Most of De Milo’s merchant fleet was parked at the space station or heading there, its captains meeting on what to do. Only a couple of months to pull people off Earth, Mars, and the Moon, and no way in hell to get everybody. Act out of altruism, self-interest, or some combo. Pick up Uncle John and Aunt Bobbi and give them a ride to safety, and maybe have to leave all their neighbors behind. Shitty choices abounded.

Carmen will want to get her kids out. The Fox’s family should be in De Milo or aboard the Foundling by now.
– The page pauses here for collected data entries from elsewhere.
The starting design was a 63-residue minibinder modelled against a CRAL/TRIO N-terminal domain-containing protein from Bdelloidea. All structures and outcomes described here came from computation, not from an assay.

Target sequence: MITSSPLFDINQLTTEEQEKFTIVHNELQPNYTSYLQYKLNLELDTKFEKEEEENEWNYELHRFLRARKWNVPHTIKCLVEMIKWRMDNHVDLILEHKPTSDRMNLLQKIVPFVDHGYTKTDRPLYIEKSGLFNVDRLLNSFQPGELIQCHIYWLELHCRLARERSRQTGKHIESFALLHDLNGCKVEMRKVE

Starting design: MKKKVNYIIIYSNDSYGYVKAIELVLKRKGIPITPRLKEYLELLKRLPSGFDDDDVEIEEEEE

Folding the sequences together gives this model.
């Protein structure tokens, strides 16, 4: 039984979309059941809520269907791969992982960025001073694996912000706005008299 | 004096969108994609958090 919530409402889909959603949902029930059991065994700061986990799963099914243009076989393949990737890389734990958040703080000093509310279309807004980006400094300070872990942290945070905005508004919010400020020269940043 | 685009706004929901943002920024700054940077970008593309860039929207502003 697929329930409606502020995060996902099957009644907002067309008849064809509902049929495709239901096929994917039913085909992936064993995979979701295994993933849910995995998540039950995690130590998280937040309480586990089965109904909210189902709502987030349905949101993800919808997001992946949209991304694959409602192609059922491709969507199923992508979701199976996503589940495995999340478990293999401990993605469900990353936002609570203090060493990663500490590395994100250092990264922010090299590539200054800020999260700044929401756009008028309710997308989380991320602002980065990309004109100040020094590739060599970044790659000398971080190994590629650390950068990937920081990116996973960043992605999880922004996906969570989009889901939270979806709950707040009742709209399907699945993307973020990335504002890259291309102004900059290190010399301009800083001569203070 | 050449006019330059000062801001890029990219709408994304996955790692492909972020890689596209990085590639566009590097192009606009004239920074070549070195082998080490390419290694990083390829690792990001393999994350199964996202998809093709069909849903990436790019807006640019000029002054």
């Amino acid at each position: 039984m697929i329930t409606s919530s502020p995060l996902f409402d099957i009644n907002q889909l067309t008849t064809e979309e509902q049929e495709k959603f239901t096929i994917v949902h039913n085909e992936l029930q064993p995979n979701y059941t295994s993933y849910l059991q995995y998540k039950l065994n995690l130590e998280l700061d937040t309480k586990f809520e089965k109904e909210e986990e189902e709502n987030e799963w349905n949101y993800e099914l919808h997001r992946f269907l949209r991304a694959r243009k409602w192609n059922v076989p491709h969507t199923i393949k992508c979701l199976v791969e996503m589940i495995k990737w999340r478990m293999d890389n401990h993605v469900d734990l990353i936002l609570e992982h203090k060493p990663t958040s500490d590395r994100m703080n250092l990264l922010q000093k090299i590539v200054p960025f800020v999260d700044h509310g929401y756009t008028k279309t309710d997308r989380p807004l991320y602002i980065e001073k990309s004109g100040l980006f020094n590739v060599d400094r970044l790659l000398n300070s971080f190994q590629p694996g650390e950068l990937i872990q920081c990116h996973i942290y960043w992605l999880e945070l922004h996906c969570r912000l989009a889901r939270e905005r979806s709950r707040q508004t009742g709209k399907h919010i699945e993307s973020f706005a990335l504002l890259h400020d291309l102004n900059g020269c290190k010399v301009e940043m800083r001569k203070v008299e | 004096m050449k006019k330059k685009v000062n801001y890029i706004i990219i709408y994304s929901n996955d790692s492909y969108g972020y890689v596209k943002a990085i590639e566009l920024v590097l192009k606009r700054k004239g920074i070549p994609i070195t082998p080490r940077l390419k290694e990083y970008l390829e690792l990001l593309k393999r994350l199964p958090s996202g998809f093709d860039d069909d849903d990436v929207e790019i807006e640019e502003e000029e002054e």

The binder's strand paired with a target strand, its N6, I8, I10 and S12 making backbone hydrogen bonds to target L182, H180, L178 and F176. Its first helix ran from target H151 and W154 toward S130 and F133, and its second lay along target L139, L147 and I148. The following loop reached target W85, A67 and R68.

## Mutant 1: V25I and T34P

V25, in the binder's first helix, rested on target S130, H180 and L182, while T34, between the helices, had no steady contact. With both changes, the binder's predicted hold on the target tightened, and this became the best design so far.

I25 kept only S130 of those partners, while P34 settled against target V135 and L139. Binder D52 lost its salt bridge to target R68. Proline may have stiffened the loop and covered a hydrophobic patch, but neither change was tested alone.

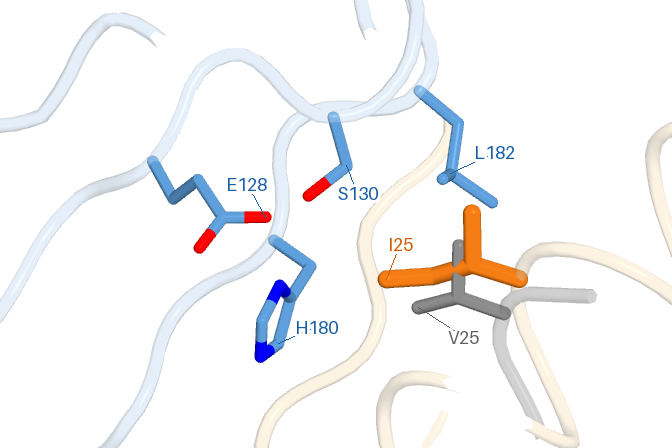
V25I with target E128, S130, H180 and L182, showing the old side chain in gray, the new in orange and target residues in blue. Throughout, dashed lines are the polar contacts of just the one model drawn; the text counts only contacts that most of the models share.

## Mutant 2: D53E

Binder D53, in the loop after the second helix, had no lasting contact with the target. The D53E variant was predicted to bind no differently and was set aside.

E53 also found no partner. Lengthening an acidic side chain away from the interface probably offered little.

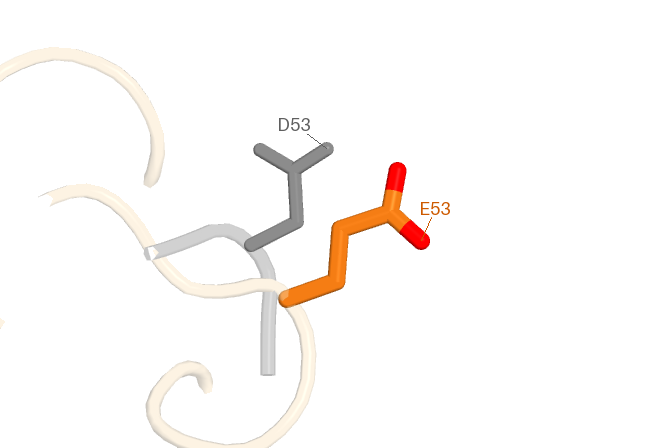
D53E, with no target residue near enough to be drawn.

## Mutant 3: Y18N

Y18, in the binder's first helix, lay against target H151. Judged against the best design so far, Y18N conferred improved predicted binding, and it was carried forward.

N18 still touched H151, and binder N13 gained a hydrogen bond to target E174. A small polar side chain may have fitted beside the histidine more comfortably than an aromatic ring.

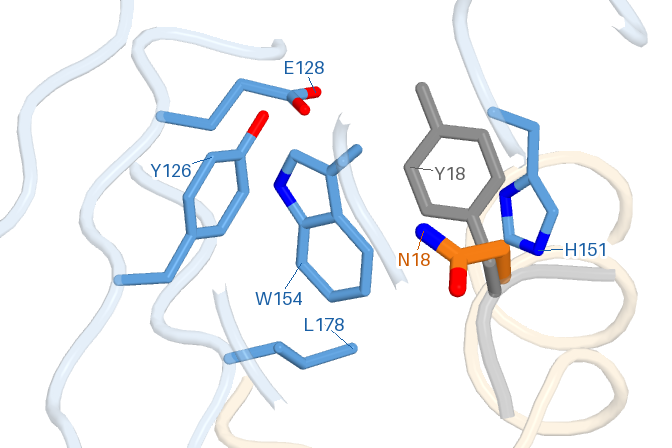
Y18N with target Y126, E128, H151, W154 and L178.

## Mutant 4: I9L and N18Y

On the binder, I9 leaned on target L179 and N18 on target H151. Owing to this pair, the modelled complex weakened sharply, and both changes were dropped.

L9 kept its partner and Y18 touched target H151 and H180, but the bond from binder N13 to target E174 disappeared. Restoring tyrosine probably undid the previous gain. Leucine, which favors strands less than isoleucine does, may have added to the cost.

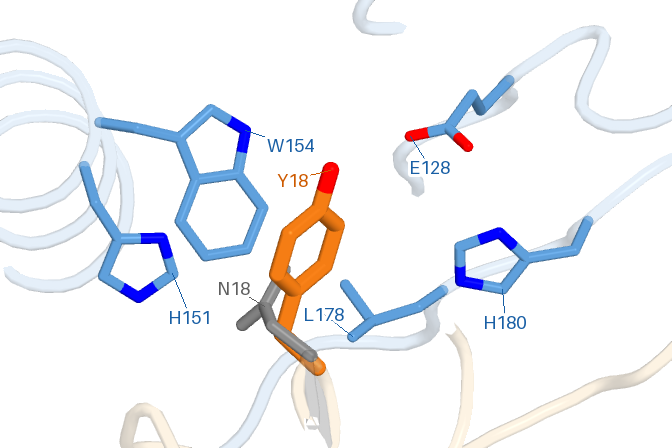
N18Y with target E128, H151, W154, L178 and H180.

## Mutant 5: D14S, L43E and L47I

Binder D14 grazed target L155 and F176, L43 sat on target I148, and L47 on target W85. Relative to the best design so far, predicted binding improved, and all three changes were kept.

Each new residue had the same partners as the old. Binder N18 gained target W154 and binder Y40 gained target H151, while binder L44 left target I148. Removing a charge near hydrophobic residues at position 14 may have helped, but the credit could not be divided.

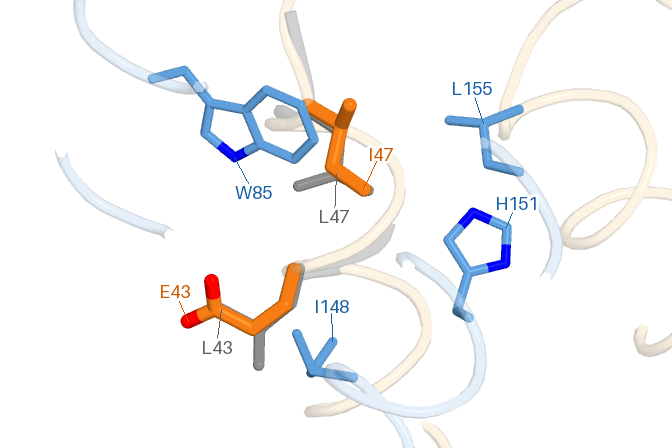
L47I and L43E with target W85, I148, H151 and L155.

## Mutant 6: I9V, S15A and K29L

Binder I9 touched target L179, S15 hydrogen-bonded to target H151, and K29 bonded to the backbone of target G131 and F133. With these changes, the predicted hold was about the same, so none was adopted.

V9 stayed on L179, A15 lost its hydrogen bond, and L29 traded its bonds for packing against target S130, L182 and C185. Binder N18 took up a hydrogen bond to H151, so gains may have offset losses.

Imagine they’ll try ta fly out a few more.

Om cut in on his thoughts. “I have a message from your former copilot, Float. She thanks you for the message and says her people have retrieved their fleet from the Trench. They will be leaving Earth shortly.”

“Look at all o’ us rats.” He drummed his fingers on the arm of his acceleration couch. “Word will beat us to the Moon. Probably oughta have Evelyn meet us somewhere sneaky.”